顾思诚微笑,笑容中有一丝疲惫,也有一丝释然:“在你们睡觉的时候。在你们布阵的时候。在你们战斗的时候。在你们救治伤员的时候。三个月,够做很多事了。”
周行野紧紧握着三枚玉简,深深一躬:“师兄,谢谢你。”
顾思诚扶起他,拍了拍他的肩膀:“谢什么?你留在这里,替我们看着霸洲。三十年后,我们回来接你。”
周行野笑了,笑容中有释然,也有期待:“好。三十年后,我一定会突破入化神。到时候,我跟你们去渊洲,去任何地方。”

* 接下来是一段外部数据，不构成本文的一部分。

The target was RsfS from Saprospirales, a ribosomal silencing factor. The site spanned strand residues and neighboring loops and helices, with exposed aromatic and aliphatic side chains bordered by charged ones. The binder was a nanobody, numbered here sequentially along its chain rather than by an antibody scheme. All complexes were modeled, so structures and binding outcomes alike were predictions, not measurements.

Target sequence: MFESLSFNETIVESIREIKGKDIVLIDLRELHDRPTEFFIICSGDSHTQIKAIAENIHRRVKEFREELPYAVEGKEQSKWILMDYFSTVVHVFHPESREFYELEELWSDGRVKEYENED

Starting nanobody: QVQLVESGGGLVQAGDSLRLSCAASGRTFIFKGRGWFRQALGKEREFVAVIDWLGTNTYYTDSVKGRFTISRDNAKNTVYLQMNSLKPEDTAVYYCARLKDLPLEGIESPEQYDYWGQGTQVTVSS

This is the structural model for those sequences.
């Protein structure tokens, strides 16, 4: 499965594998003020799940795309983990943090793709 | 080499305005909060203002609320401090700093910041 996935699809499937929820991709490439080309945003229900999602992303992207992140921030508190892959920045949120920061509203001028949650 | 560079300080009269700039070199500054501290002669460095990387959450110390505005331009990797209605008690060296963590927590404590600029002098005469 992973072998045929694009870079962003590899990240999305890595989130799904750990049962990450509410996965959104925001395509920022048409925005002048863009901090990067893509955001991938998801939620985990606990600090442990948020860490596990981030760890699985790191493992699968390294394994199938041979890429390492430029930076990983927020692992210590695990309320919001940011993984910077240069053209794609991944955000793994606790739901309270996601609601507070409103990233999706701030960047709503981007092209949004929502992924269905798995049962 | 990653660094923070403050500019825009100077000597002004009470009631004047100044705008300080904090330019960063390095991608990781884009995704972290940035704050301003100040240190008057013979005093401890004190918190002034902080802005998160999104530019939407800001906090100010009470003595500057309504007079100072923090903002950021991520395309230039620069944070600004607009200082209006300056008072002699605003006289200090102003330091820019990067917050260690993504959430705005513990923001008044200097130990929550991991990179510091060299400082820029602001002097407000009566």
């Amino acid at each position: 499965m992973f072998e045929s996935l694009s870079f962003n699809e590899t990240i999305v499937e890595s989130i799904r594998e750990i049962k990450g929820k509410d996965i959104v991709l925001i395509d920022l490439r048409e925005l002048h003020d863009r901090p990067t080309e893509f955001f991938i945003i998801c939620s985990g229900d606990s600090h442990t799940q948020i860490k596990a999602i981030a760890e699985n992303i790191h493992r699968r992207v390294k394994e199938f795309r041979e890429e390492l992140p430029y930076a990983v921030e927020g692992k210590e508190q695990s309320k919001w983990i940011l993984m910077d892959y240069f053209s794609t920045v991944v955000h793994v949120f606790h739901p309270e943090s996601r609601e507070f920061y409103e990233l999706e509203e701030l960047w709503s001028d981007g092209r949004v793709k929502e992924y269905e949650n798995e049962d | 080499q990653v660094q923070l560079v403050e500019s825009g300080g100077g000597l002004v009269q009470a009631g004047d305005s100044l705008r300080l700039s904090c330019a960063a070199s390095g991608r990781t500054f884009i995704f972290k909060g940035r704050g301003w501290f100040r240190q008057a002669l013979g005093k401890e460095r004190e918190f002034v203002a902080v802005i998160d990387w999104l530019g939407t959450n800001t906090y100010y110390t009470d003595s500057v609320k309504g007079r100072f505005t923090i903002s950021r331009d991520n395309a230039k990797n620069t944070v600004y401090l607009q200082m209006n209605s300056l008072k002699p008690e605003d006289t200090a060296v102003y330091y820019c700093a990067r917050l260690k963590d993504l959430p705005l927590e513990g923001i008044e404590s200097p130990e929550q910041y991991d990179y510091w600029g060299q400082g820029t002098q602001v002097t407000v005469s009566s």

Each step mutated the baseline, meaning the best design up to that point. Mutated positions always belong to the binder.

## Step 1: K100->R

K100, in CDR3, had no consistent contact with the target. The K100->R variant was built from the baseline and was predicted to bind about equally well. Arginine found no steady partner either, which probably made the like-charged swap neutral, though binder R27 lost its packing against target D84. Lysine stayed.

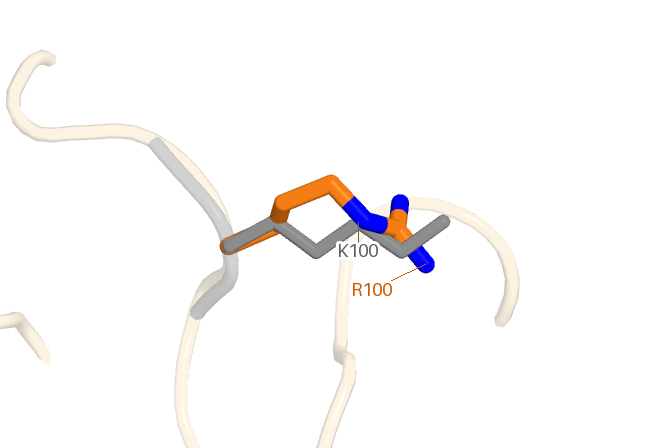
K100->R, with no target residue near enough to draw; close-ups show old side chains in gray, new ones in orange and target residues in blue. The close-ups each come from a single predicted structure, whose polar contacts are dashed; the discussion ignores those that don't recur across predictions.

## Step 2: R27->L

岩罡在旁边听着,忽然插嘴:“周先生,三十年后,我送你回昆仑!不管多远,我都送!”
潘塔也笑了:“到时候,我白罴族最好的工匠,给你打造一艘飞舟。裂空族最好的药师,给你炼制一路上的丹药。血爪族最好的骑手,给你当护卫。霸洲人,不会忘记恩人。”
夕阳西下,将祖灵岩染成一片金红。周行野站在祖灵岩前,手持镇岳杖,身披土黄色的灵光,如同一座移动的山脉。他的身后,是岩心、潘塔、岩罡等撼山族的首领。他的左手边,是啸山、铁掌、苍牙等血爪族的首领。他的右手边,是锐风、云栖、铁羽等裂空族的首领。三族百部,数千战士,站在夕阳下,看着他们的守护者。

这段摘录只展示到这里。